Task item
Extract the complete listing and output it unchanged.

Working data
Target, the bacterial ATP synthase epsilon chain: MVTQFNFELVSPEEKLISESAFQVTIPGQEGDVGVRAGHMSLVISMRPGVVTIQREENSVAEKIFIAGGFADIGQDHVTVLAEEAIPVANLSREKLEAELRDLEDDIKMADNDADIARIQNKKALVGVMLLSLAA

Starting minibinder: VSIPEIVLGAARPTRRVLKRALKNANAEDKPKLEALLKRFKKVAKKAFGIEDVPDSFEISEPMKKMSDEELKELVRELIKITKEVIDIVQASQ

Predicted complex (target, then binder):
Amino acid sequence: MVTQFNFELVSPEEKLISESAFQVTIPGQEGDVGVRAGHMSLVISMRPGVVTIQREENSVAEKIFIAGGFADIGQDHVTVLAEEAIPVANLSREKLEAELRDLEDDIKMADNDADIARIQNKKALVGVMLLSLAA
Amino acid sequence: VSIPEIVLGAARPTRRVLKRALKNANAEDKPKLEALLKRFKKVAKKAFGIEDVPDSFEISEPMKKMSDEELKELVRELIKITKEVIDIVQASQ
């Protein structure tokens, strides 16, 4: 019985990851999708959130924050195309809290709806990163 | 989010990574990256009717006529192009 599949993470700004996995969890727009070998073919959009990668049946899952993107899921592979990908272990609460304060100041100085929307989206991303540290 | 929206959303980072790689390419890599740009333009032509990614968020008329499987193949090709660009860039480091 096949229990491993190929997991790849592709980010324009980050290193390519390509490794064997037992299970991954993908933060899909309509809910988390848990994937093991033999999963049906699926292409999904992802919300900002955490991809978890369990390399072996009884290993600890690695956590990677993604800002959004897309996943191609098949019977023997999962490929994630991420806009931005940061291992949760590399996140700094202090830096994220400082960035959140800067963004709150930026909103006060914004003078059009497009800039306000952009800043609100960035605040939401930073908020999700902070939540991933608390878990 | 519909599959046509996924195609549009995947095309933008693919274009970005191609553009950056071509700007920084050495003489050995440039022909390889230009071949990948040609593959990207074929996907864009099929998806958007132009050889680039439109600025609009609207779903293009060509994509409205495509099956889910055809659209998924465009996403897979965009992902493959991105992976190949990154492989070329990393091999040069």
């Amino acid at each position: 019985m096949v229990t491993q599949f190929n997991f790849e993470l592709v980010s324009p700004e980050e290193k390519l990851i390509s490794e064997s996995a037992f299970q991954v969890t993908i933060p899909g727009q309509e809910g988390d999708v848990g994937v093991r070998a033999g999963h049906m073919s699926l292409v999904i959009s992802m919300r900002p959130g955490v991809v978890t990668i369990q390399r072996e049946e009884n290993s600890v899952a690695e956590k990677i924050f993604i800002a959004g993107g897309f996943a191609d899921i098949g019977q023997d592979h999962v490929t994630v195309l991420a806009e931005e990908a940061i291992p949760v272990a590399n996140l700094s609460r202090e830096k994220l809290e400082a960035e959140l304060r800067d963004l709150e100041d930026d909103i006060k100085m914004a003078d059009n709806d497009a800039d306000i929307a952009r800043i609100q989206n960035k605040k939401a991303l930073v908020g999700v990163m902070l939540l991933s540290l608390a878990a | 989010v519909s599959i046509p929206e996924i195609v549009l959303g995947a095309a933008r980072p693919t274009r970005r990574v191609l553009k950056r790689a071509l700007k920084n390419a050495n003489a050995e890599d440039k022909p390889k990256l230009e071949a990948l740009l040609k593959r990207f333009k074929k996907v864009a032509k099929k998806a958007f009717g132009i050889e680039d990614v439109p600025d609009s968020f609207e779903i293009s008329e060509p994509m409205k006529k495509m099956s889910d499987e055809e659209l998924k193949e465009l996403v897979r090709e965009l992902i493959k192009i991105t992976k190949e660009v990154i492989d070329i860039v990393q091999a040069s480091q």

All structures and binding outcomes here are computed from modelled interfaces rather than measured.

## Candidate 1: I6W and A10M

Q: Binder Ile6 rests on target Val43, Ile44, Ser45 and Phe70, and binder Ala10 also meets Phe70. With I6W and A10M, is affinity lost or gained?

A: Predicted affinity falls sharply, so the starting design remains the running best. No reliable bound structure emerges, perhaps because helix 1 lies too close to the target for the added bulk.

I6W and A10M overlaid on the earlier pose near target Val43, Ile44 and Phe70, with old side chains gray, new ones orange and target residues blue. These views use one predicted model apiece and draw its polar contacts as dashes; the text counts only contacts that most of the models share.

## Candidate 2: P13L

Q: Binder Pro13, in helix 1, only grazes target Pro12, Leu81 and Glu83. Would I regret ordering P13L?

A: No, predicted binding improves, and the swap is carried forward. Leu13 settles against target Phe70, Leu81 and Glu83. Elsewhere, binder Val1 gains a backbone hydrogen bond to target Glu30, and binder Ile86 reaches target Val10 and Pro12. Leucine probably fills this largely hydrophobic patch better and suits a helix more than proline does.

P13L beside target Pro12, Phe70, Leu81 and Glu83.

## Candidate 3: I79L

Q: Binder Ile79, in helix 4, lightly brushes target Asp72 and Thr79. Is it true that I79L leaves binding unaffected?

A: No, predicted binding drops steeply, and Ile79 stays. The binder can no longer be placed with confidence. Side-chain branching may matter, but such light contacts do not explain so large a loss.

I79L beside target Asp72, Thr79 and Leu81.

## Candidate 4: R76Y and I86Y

Response to this task
Target, the bacterial ATP synthase epsilon chain: MVTQFNFELVSPEEKLISESAFQVTIPGQEGDVGVRAGHMSLVISMRPGVVTIQREENSVAEKIFIAGGFADIGQDHVTVLAEEAIPVANLSREKLEAELRDLEDDIKMADNDADIARIQNKKALVGVMLLSLAA

Starting minibinder: VSIPEIVLGAARPTRRVLKRALKNANAEDKPKLEALLKRFKKVAKKAFGIEDVPDSFEISEPMKKMSDEELKELVRELIKITKEVIDIVQASQ

Predicted complex (target, then binder):
Amino acid sequence: MVTQFNFELVSPEEKLISESAFQVTIPGQEGDVGVRAGHMSLVISMRPGVVTIQREENSVAEKIFIAGGFADIGQDHVTVLAEEAIPVANLSREKLEAELRDLEDDIKMADNDADIARIQNKKALVGVMLLSLAA
Amino acid sequence: VSIPEIVLGAARPTRRVLKRALKNANAEDKPKLEALLKRFKKVAKKAFGIEDVPDSFEISEPMKKMSDEELKELVRELIKITKEVIDIVQASQ
């Protein structure tokens, strides 16, 4: 019985990851999708959130924050195309809290709806990163 | 989010990574990256009717006529192009 599949993470700004996995969890727009070998073919959009990668049946899952993107899921592979990908272990609460304060100041100085929307989206991303540290 | 929206959303980072790689390419890599740009333009032509990614968020008329499987193949090709660009860039480091 096949229990491993190929997991790849592709980010324009980050290193390519390509490794064997037992299970991954993908933060899909309509809910988390848990994937093991033999999963049906699926292409999904992802919300900002955490991809978890369990390399072996009884290993600890690695956590990677993604800002959004897309996943191609098949019977023997999962490929994630991420806009931005940061291992949760590399996140700094202090830096994220400082960035959140800067963004709150930026909103006060914004003078059009497009800039306000952009800043609100960035605040939401930073908020999700902070939540991933608390878990 | 519909599959046509996924195609549009995947095309933008693919274009970005191609553009950056071509700007920084050495003489050995440039022909390889230009071949990948040609593959990207074929996907864009099929998806958007132009050889680039439109600025609009609207779903293009060509994509409205495509099956889910055809659209998924465009996403897979965009992902493959991105992976190949990154492989070329990393091999040069």
């Amino acid at each position: 019985m096949v229990t491993q599949f190929n997991f790849e993470l592709v980010s324009p700004e980050e290193k390519l990851i390509s490794e064997s996995a037992f299970q991954v969890t993908i933060p899909g727009q309509e809910g988390d999708v848990g994937v093991r070998a033999g999963h049906m073919s699926l292409v999904i959009s992802m919300r900002p959130g955490v991809v978890t990668i369990q390399r072996e049946e009884n290993s600890v899952a690695e956590k990677i924050f993604i800002a959004g993107g897309f996943a191609d899921i098949g019977q023997d592979h999962v490929t994630v195309l991420a806009e931005e990908a940061i291992p949760v272990a590399n996140l700094s609460r202090e830096k994220l809290e400082a960035e959140l304060r800067d963004l709150e100041d930026d909103i006060k100085m914004a003078d059009n709806d497009a800039d306000i929307a952009r800043i609100q989206n960035k605040k939401a991303l930073v908020g999700v990163m902070l939540l991933s540290l608390a878990a | 989010v519909s599959i046509p929206e996924i195609v549009l959303g995947a095309a933008r980072p693919t274009r970005r990574v191609l553009k950056r790689a071509l700007k920084n390419a050495n003489a050995e890599d440039k022909p390889k990256l230009e071949a990948l740009l040609k593959r990207f333009k074929k996907v864009a032509k099929k998806a958007f009717g132009i050889e680039d990614v439109p600025d609009s968020f609207e779903i293009s008329e060509p994509m409205k006529k495509m099956s889910d499987e055809e659209l998924k193949e465009l996403v897979r090709e965009l992902i493959k192009i991105t992976k190949e660009v990154i492989d070329i860039v990393q091999a040069s480091q």

All structures and binding outcomes here are computed from modelled interfaces rather than measured.

## Candidate 1: I6W and A10M

Q: Binder Ile6 rests on target Val43, Ile44, Ser45 and Phe70, and binder Ala10 also meets Phe70. With I6W and A10M, is affinity lost or gained?

A: Predicted affinity falls sharply, so the starting design remains the running best. No reliable bound structure emerges, perhaps because helix 1 lies too close to the target for the added bulk.

I6W and A10M overlaid on the earlier pose near target Val43, Ile44 and Phe70, with old side chains gray, new ones orange and target residues blue. These views use one predicted model apiece and draw its polar contacts as dashes; the text counts only contacts that most of the models share.

## Candidate 2: P13L

Q: Binder Pro13, in helix 1, only grazes target Pro12, Leu81 and Glu83. Would I regret ordering P13L?

A: No, predicted binding improves, and the swap is carried forward. Leu13 settles against target Phe70, Leu81 and Glu83. Elsewhere, binder Val1 gains a backbone hydrogen bond to target Glu30, and binder Ile86 reaches target Val10 and Pro12. Leucine probably fills this largely hydrophobic patch better and suits a helix more than proline does.

P13L beside target Pro12, Phe70, Leu81 and Glu83.

## Candidate 3: I79L

Q: Binder Ile79, in helix 4, lightly brushes target Asp72 and Thr79. Is it true that I79L leaves binding unaffected?

A: No, predicted binding drops steeply, and Ile79 stays. The binder can no longer be placed with confidence. Side-chain branching may matter, but such light contacts do not explain so large a loss.

I79L beside target Asp72, Thr79 and Leu81.

## Candidate 4: R76Y and I86Y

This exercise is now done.